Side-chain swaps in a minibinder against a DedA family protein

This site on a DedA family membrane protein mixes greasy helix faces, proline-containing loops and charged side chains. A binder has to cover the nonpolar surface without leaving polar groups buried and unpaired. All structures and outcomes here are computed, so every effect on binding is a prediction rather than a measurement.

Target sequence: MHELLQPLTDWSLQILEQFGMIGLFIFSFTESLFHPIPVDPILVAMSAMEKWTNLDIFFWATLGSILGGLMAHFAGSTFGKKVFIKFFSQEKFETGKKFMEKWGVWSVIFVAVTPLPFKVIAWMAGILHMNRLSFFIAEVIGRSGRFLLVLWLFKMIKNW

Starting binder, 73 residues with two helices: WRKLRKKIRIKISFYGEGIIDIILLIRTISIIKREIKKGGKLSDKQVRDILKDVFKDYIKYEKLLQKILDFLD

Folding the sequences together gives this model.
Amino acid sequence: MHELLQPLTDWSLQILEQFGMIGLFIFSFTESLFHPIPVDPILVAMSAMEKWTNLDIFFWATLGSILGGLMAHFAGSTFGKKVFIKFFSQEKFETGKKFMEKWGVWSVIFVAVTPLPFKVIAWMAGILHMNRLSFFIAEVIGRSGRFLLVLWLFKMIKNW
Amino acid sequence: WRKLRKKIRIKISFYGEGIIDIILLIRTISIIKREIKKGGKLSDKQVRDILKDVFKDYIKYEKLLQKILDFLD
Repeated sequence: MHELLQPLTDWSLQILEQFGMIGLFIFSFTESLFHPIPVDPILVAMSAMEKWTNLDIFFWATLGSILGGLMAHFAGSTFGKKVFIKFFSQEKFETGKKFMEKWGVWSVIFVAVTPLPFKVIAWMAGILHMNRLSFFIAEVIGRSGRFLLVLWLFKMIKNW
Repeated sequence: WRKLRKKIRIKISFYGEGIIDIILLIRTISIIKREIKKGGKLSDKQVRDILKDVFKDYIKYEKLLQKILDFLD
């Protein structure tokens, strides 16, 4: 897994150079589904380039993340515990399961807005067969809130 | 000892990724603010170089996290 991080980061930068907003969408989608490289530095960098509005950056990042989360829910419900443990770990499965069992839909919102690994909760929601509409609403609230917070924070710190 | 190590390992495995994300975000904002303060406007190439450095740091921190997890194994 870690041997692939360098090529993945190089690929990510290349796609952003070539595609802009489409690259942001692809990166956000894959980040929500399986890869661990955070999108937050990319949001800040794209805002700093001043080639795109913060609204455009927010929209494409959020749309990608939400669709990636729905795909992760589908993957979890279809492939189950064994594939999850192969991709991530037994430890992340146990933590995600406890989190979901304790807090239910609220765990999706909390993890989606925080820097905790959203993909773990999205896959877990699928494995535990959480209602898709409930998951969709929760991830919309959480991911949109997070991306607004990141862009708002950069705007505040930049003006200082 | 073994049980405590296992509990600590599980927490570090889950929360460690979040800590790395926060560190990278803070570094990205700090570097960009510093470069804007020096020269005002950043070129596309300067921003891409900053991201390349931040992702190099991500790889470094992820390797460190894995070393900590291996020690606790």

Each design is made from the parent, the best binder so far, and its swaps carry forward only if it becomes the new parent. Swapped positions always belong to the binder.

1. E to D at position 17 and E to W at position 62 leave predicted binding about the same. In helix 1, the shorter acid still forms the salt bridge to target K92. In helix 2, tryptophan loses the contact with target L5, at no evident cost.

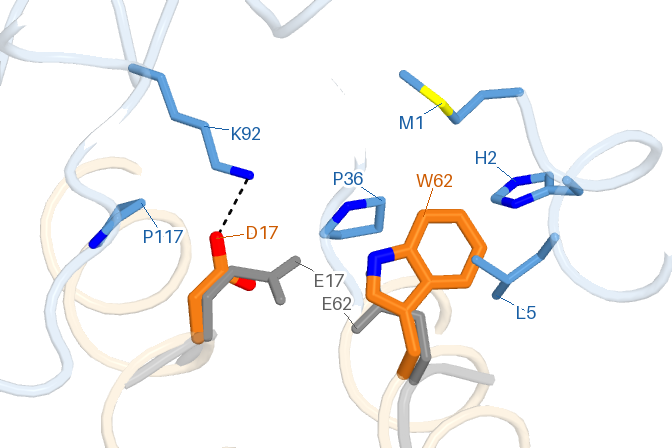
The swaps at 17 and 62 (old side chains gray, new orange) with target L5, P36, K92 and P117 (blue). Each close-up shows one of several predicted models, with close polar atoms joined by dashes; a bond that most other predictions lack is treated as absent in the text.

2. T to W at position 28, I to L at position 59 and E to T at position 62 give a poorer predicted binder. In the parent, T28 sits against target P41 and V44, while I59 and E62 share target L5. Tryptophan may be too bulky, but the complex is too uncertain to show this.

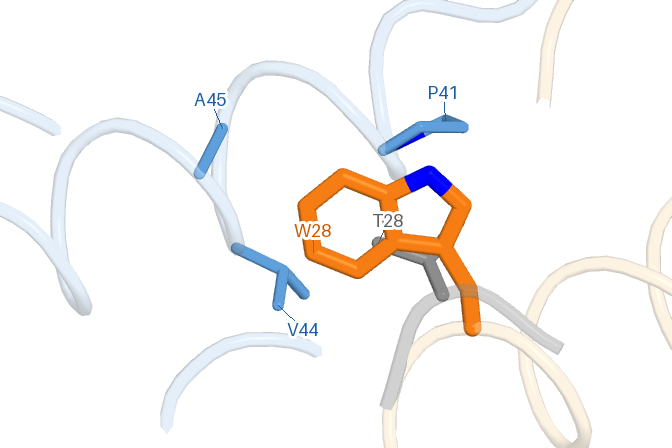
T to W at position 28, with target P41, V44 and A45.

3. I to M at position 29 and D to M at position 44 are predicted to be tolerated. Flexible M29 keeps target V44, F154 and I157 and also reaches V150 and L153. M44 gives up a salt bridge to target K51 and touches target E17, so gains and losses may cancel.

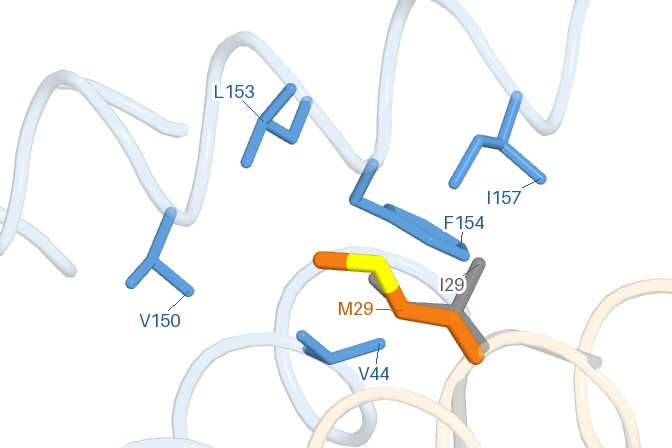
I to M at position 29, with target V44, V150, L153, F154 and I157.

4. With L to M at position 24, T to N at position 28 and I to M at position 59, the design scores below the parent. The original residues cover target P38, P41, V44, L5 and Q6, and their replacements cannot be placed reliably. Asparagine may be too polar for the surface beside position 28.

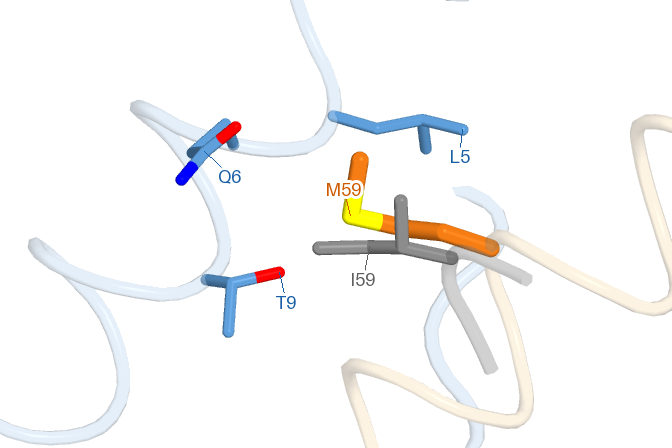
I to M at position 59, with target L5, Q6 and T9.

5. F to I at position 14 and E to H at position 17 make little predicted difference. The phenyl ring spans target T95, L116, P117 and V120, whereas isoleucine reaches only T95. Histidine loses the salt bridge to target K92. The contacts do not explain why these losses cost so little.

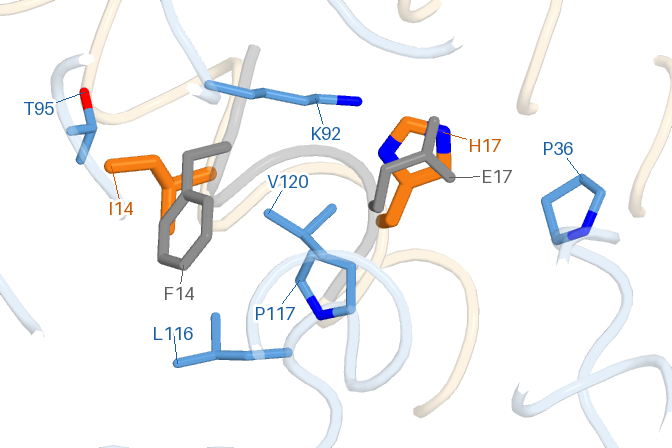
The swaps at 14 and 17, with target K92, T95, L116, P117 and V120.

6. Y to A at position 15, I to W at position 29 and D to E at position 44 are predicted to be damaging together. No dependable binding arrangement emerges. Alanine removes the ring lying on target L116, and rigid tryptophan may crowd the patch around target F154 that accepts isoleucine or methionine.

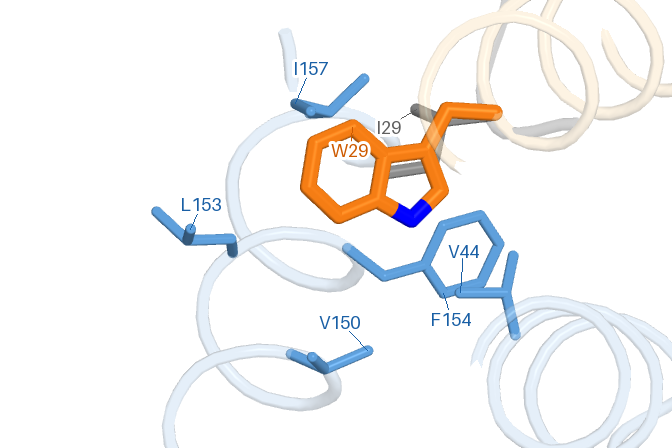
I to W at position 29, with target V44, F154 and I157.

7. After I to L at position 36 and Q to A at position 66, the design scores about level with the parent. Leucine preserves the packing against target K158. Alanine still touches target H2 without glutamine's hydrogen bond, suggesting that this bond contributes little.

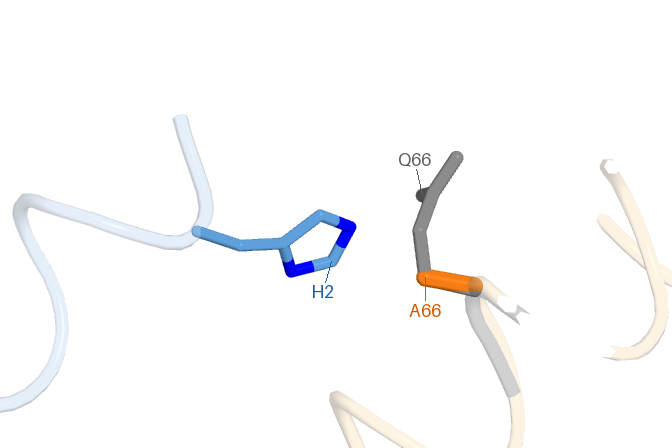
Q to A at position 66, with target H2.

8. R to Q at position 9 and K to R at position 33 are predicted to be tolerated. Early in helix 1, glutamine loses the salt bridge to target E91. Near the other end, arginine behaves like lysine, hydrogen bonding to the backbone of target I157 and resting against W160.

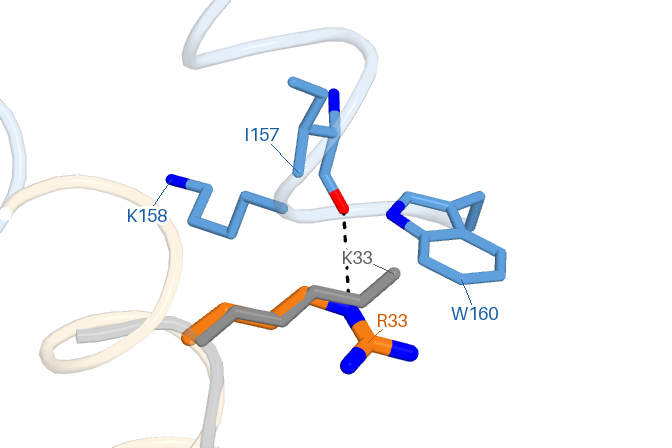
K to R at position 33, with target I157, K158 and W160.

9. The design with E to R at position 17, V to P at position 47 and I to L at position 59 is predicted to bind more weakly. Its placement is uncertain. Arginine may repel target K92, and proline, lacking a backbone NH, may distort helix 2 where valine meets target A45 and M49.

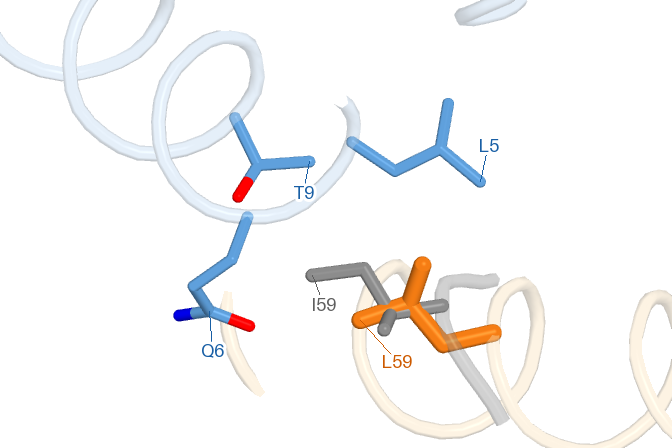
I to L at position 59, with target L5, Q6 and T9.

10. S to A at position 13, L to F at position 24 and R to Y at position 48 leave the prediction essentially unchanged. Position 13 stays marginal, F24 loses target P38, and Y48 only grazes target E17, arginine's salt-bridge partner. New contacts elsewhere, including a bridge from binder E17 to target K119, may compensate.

-- AIM OF THE EXERCISE --
When you answer, output each line of the data exactly as given, from its first line up to and including the one with "Starting binder, 73".

-- YOUR RESPONSE --
Side-chain swaps in a minibinder against a DedA family protein

This site on a DedA family membrane protein mixes greasy helix faces, proline-containing loops and charged side chains. A binder has to cover the nonpolar surface without leaving polar groups buried and unpaired. All structures and outcomes here are computed, so every effect on binding is a prediction rather than a measurement.

Target sequence: MHELLQPLTDWSLQILEQFGMIGLFIFSFTESLFHPIPVDPILVAMSAMEKWTNLDIFFWATLGSILGGLMAHFAGSTFGKKVFIKFFSQEKFETGKKFMEKWGVWSVIFVAVTPLPFKVIAWMAGILHMNRLSFFIAEVIGRSGRFLLVLWLFKMIKNW

Starting binder, 73 residues with two helices: WRKLRKKIRIKISFYGEGIIDIILLIRTISIIKREIKKGGKLSDKQVRDILKDVFKDYIKYEKLLQKILDFLD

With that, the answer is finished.